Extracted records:
+--

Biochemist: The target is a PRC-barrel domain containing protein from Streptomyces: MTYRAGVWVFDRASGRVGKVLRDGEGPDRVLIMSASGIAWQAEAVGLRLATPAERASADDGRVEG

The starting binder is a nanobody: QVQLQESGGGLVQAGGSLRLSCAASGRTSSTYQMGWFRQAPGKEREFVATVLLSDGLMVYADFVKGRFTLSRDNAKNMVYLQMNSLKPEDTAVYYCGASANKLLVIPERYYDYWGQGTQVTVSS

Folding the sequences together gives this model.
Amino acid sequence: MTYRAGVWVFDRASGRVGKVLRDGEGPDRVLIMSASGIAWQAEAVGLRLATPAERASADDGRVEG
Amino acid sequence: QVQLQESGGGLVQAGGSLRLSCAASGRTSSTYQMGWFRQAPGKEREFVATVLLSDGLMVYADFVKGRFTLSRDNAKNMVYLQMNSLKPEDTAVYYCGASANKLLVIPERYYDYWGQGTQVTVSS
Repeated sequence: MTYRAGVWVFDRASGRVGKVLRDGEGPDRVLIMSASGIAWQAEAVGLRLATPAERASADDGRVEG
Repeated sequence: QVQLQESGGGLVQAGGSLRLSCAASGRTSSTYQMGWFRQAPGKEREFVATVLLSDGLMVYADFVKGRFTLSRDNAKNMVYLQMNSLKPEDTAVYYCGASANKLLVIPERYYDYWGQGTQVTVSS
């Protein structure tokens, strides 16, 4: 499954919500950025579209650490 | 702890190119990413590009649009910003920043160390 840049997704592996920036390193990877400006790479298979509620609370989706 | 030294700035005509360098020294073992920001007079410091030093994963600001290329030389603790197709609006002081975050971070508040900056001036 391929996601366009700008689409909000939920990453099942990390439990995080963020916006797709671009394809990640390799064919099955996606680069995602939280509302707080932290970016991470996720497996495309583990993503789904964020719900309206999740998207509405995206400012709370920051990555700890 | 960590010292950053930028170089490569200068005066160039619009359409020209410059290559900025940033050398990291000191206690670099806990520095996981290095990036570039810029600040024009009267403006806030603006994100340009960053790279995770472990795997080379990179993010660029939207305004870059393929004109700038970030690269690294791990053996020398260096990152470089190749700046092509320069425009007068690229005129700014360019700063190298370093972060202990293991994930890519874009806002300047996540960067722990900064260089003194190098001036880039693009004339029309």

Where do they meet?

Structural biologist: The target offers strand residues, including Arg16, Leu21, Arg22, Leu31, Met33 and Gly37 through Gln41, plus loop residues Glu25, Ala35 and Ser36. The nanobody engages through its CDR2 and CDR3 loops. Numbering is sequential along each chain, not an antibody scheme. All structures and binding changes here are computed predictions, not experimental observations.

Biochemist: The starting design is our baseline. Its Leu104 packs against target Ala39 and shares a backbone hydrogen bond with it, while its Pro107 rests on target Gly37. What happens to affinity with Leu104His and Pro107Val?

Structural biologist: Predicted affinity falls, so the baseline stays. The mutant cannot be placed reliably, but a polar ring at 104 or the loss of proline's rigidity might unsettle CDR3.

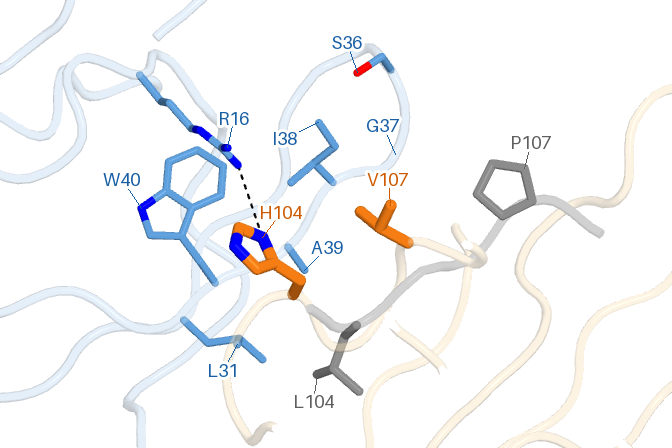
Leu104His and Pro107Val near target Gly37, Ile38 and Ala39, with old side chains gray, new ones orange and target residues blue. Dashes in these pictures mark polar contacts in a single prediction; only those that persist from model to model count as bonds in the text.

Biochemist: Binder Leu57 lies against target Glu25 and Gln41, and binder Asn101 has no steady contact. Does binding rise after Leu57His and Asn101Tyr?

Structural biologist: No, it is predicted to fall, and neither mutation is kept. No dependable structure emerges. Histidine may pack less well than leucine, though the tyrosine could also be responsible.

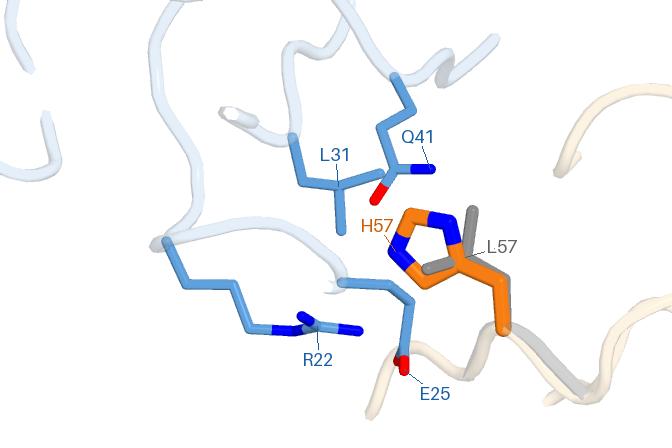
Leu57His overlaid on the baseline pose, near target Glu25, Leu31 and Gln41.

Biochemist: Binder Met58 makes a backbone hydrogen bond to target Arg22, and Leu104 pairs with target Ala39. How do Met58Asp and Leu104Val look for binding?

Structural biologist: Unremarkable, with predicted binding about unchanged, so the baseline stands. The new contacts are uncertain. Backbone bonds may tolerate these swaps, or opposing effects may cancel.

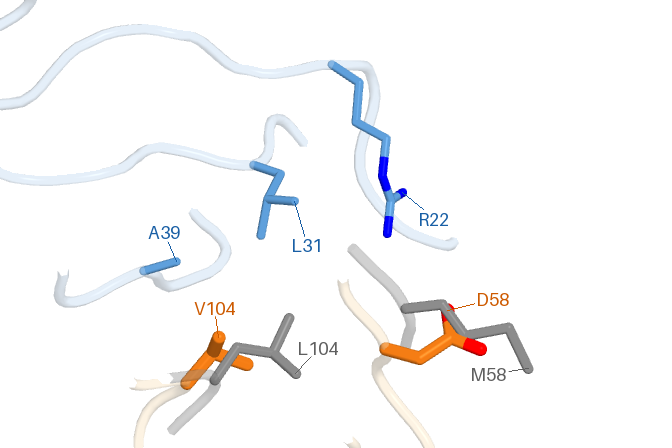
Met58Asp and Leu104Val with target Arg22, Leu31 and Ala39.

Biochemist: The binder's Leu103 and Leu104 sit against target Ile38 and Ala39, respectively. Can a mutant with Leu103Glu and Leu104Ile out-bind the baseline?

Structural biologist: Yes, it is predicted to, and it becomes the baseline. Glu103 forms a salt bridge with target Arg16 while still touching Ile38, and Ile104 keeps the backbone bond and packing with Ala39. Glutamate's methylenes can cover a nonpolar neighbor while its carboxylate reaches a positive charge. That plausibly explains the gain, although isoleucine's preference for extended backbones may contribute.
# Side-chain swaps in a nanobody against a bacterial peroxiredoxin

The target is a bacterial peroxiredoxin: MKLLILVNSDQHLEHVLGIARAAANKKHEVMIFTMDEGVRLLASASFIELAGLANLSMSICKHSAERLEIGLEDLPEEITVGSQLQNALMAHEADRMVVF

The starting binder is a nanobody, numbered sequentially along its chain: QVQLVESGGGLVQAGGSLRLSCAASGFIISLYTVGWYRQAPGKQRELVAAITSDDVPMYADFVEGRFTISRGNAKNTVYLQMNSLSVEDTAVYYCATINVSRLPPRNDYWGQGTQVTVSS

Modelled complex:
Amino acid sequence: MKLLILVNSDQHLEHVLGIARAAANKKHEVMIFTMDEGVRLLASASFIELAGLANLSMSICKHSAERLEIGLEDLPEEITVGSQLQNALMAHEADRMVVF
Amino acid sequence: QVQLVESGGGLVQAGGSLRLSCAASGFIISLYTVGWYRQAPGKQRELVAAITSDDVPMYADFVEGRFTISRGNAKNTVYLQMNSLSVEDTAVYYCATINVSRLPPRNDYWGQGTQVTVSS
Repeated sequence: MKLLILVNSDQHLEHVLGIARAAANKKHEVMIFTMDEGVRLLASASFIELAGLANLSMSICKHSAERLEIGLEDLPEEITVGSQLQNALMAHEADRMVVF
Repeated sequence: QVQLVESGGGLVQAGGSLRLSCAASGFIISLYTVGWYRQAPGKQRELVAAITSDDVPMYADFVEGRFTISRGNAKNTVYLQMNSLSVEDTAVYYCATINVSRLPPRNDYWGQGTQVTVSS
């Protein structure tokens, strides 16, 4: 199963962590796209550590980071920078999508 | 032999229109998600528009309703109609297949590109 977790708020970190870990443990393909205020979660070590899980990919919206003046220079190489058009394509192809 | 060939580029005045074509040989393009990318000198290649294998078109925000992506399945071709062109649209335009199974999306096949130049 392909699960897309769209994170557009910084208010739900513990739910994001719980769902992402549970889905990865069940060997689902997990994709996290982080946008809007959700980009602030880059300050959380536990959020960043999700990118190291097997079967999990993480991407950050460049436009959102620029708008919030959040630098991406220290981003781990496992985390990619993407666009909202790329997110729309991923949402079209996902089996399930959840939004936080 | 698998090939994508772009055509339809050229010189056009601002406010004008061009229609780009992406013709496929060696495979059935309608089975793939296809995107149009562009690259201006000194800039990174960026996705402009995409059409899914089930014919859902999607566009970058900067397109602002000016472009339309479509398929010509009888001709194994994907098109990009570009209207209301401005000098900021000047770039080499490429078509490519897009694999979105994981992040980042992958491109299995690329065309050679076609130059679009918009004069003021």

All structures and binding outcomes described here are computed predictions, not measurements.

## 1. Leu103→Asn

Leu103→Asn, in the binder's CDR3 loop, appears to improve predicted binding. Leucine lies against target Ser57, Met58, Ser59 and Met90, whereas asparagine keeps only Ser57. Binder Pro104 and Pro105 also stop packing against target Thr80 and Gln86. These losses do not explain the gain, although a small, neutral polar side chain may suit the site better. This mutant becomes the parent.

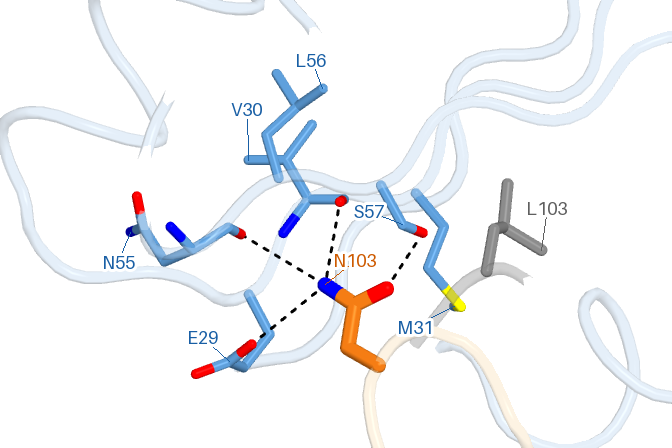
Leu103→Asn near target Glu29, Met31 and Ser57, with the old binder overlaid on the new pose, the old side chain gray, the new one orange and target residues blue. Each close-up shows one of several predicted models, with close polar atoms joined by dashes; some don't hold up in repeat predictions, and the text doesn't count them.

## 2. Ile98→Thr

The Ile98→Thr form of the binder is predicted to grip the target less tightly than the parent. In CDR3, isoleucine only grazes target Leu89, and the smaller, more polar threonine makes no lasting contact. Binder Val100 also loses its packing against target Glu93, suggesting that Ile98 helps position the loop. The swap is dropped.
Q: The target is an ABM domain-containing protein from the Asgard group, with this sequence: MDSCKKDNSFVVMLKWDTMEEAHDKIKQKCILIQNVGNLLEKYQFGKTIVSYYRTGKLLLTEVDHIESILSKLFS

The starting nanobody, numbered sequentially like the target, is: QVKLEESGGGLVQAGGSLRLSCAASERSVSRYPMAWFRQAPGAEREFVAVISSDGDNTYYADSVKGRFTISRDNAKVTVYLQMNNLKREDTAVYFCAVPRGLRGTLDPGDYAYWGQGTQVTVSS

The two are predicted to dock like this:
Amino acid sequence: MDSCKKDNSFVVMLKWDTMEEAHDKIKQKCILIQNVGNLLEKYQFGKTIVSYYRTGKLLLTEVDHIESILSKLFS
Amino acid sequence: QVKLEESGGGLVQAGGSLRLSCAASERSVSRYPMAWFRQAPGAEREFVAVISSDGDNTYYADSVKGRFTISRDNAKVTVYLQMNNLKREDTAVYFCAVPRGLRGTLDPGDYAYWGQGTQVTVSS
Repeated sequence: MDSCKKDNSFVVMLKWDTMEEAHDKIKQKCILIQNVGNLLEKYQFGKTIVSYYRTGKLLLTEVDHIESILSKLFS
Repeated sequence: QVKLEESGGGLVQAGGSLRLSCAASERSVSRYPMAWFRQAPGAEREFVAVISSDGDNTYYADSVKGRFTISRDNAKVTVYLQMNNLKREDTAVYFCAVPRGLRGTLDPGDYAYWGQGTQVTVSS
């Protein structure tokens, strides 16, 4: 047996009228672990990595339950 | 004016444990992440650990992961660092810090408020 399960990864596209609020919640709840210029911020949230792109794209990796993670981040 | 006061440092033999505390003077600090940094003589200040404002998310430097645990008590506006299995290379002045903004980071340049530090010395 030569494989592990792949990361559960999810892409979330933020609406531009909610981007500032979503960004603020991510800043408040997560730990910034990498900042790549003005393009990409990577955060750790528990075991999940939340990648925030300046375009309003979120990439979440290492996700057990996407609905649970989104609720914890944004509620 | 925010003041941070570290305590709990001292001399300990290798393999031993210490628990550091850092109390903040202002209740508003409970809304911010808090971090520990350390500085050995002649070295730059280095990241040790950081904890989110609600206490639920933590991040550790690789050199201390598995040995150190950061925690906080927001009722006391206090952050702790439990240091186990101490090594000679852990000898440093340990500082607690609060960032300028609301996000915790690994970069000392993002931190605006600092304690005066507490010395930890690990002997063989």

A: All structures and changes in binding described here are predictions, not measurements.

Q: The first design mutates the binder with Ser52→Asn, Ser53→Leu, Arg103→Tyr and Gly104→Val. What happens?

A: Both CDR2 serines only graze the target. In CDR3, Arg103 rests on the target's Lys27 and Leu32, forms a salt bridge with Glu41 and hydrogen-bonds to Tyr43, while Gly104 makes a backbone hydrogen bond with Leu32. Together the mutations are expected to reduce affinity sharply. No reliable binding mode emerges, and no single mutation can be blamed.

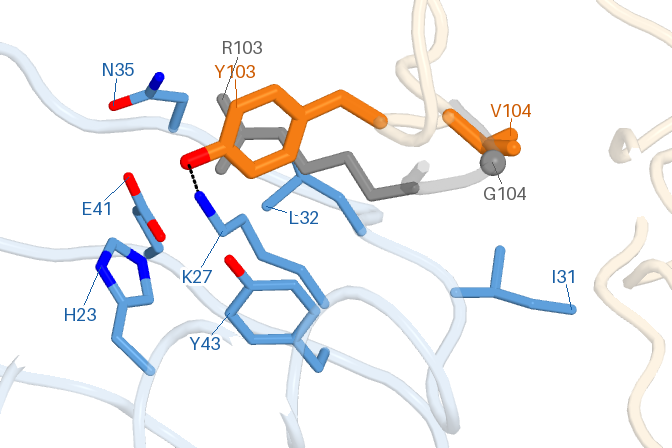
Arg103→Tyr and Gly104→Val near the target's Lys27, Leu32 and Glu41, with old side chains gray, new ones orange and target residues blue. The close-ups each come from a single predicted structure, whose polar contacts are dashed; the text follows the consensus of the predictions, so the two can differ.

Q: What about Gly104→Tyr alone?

+--

• How to complete this task: Each line above that contains the word "design" should be returned.

• Output below:
Biochemist: The starting design is our baseline. Its Leu104 packs against target Ala39 and shares a backbone hydrogen bond with it, while its Pro107 rests on target Gly37. What happens to affinity with Leu104His and Pro107Val?
Q: The first design mutates the binder with Ser52→Asn, Ser53→Leu, Arg103→Tyr and Gly104→Val. What happens?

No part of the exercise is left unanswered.